Home Read Classic Album Review: The Mars Volta | De-Loused In The Comatorium

Classic Album Review: The Mars Volta | De-Loused In The Comatorium

If you can imagine Radiohead & The Music trying to impersonate Led Zeppelin while playing Yes songs on Sonic Youth’s gear, you might come close to the sound of this.

This came out in 2003 – or at least that’s when I got it. Here’s what I said about it back then (with some minor editing):

 


Is it just me, or do singer Cedric Bixler and guitarist Omar Rodriguez-Lopez have some of the worst luck in rock ’n’ roll?

First their old band At the Drive-In imploded just as they were breaking through to the mainstream. Then, less than a month before the official release of this first full-length offering from their new band The Mars Volta, their keyboard player Ikey Owens died from an apparent drug overdose.

OK, so maybe time — or at least timing — isn’t on their side. Then again, with an album as exciting and ambitious as this, they may not need it. De-Loused In The Comatorium — supposedly a concept album-song cycle about the life (and perhaps death) of a childhood friend — is a stunning, frenzied hybrid of sounds, styles and sonic sensibilities.

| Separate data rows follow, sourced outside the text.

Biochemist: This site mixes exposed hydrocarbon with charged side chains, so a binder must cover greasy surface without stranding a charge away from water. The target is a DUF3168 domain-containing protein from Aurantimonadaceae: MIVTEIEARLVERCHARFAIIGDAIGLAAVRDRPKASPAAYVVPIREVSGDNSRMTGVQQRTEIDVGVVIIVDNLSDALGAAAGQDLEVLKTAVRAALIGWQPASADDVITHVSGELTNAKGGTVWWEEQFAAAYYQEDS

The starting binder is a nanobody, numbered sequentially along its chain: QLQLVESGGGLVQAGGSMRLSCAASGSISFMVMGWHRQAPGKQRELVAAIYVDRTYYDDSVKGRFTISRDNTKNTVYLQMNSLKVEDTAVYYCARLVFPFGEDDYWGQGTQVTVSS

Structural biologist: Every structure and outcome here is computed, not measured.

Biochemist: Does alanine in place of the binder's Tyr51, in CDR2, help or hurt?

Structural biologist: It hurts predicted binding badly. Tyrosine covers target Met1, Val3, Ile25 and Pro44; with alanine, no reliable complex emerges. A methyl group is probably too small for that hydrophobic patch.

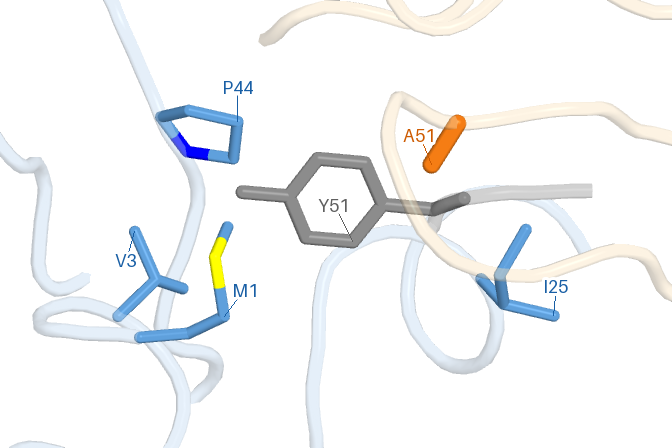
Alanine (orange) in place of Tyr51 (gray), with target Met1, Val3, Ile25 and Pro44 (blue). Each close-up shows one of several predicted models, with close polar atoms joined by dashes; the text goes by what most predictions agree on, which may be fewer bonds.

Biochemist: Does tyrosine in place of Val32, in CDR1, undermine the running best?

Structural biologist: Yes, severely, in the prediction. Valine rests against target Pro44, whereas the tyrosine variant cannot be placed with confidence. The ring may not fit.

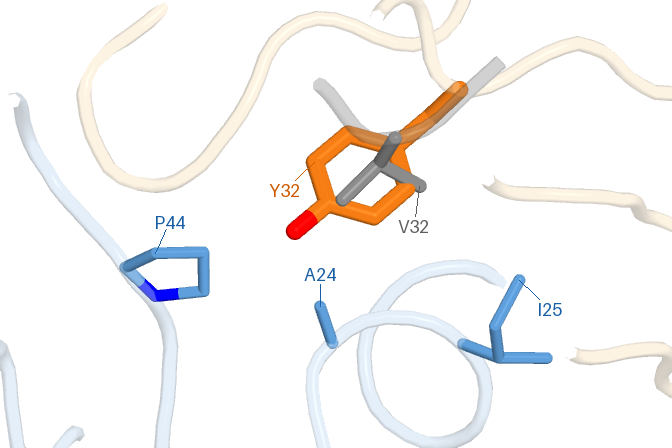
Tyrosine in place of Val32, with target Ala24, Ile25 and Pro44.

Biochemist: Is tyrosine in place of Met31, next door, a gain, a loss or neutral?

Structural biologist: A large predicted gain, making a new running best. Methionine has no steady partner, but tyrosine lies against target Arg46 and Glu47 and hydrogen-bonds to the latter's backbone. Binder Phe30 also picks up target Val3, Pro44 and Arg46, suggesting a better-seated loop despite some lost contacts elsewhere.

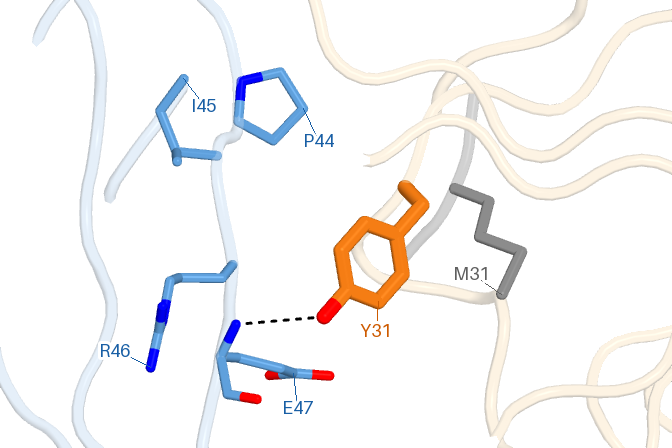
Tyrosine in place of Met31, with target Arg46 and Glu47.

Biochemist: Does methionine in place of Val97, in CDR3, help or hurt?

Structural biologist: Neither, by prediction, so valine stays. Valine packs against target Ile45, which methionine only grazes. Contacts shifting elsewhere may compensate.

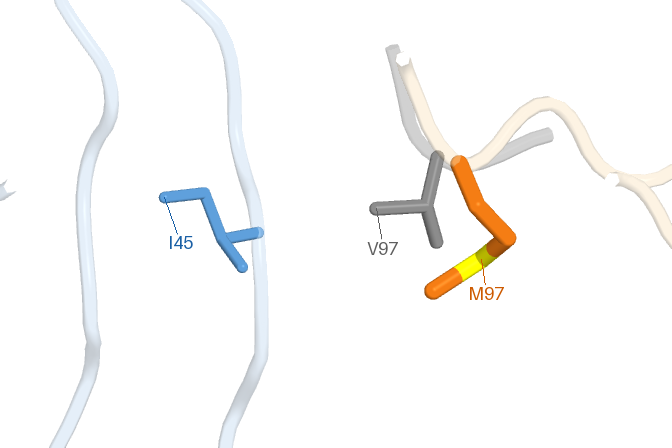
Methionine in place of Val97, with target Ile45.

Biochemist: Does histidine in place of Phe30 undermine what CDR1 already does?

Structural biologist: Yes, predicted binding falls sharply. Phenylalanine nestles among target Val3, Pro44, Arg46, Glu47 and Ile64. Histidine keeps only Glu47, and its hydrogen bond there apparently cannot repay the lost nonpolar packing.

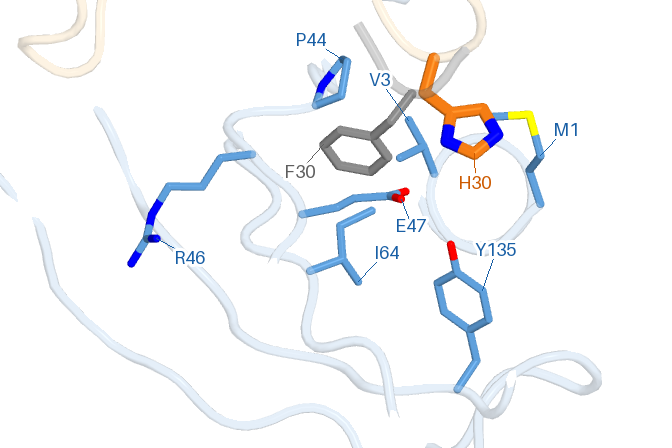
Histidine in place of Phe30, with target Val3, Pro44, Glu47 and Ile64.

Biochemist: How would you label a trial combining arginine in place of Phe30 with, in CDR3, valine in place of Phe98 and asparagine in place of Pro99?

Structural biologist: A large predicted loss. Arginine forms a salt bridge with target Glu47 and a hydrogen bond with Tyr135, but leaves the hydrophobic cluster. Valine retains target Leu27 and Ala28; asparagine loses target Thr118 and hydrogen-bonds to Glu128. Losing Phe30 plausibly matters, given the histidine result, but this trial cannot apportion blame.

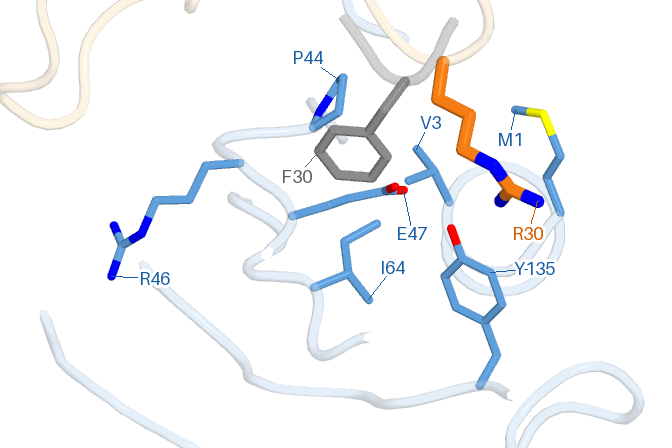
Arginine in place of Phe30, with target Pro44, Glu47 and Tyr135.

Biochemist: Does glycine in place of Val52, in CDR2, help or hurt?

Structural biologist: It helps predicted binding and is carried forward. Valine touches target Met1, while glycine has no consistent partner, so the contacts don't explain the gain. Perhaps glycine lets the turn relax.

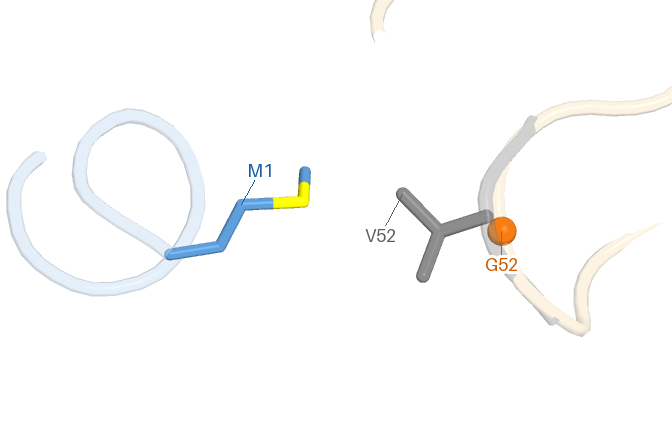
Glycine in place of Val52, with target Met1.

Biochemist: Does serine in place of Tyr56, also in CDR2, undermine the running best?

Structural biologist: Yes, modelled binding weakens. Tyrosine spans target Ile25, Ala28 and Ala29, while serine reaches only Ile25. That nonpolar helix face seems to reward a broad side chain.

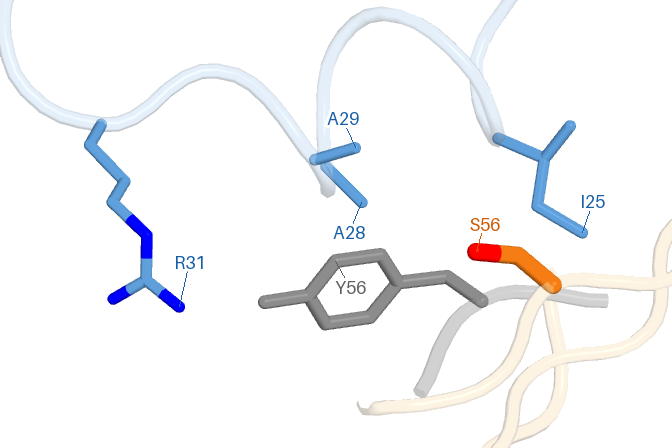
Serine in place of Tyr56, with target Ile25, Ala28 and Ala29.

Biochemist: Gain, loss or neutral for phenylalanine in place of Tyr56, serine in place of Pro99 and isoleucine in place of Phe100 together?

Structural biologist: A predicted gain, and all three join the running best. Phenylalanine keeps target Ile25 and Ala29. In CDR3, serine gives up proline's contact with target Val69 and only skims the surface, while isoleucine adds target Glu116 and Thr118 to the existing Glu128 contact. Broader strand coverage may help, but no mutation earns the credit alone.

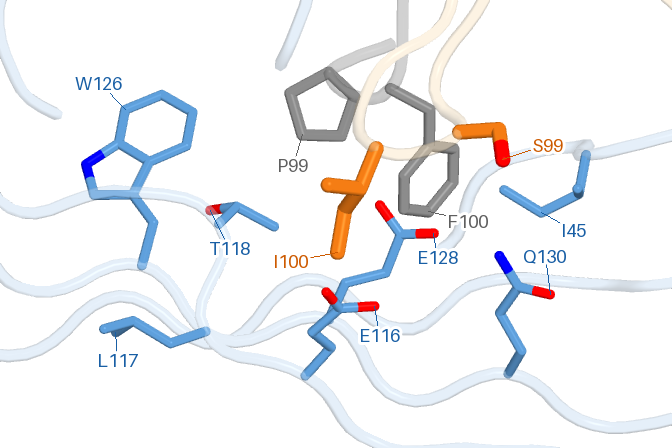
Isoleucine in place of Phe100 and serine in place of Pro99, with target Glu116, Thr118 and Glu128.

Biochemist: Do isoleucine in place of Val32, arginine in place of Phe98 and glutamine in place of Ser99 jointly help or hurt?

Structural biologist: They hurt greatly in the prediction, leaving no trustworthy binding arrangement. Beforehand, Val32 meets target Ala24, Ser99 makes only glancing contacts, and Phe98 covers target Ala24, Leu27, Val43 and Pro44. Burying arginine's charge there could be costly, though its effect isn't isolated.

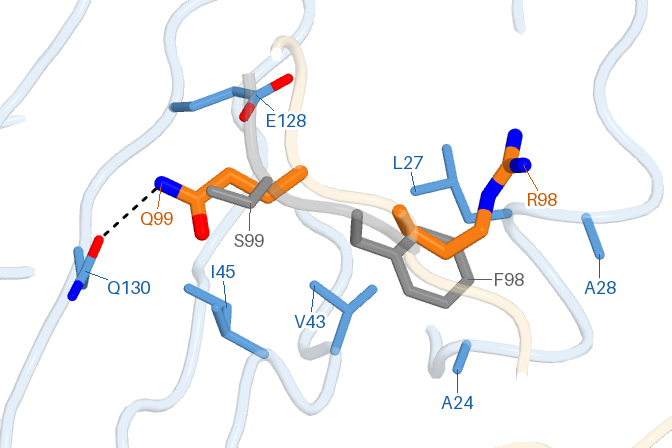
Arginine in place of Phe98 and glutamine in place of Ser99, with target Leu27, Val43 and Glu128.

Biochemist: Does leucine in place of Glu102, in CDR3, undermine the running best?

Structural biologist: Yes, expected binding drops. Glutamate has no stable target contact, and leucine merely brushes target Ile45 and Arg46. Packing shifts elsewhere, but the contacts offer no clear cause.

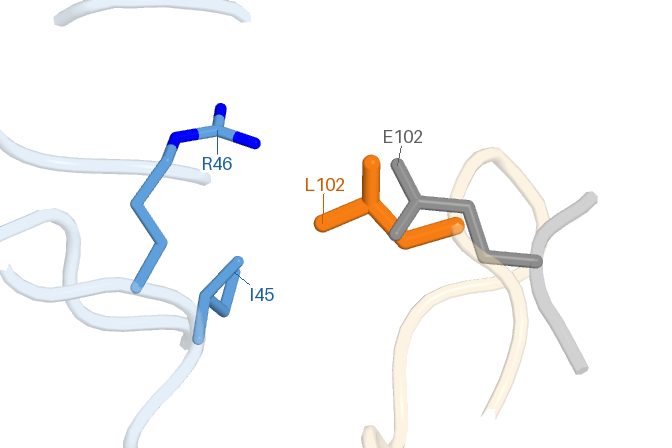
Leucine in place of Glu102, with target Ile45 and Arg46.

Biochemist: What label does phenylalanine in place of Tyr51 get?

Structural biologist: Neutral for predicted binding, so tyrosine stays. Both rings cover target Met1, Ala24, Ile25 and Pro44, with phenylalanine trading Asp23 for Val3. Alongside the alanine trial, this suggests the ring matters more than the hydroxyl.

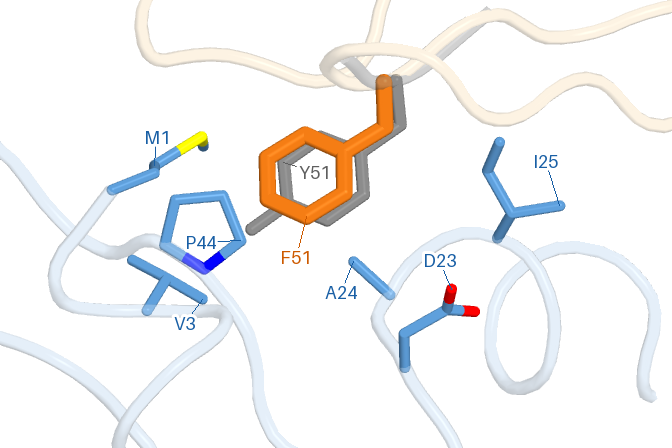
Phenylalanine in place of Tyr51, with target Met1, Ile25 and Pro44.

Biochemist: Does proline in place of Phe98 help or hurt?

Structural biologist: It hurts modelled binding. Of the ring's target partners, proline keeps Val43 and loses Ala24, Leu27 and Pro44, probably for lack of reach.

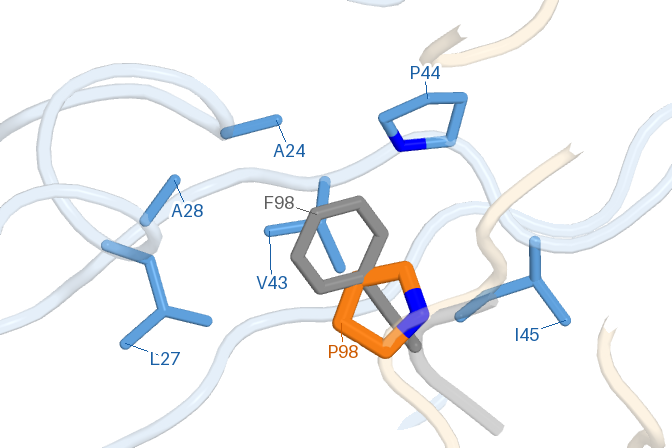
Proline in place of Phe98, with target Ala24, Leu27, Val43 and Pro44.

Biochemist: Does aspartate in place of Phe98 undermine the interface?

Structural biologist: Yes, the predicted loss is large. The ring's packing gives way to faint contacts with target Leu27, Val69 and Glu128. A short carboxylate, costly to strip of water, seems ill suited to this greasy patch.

The blister and peel of ’90s emo, the intricacy and discipline of prog, the swagger and stomp of classic rock, the scrape and screech of noise-rock, the squelch and squiggle of electronica and even the echo and murk of dub all factor into these 10 tracks, which range in length from 89 seconds to 12-plus minutes and come bearing impregnagle titles like Cicatriz ESP and Take the Veil Cerpin Taxt.

If you can imagine Radiohead and The Music trying to impersonate Led Zeppelin while playing old Yes songs on Sonic Youth’s equipment, you might come close to the sound generated by the combination of Bixler’s shamanic yelp, Rodriguez-Lopez’s burbling axework, and the relentlessly complex intensity of this hour-long fever-dream. With a little luck, they’ll be around long enough for a sequel.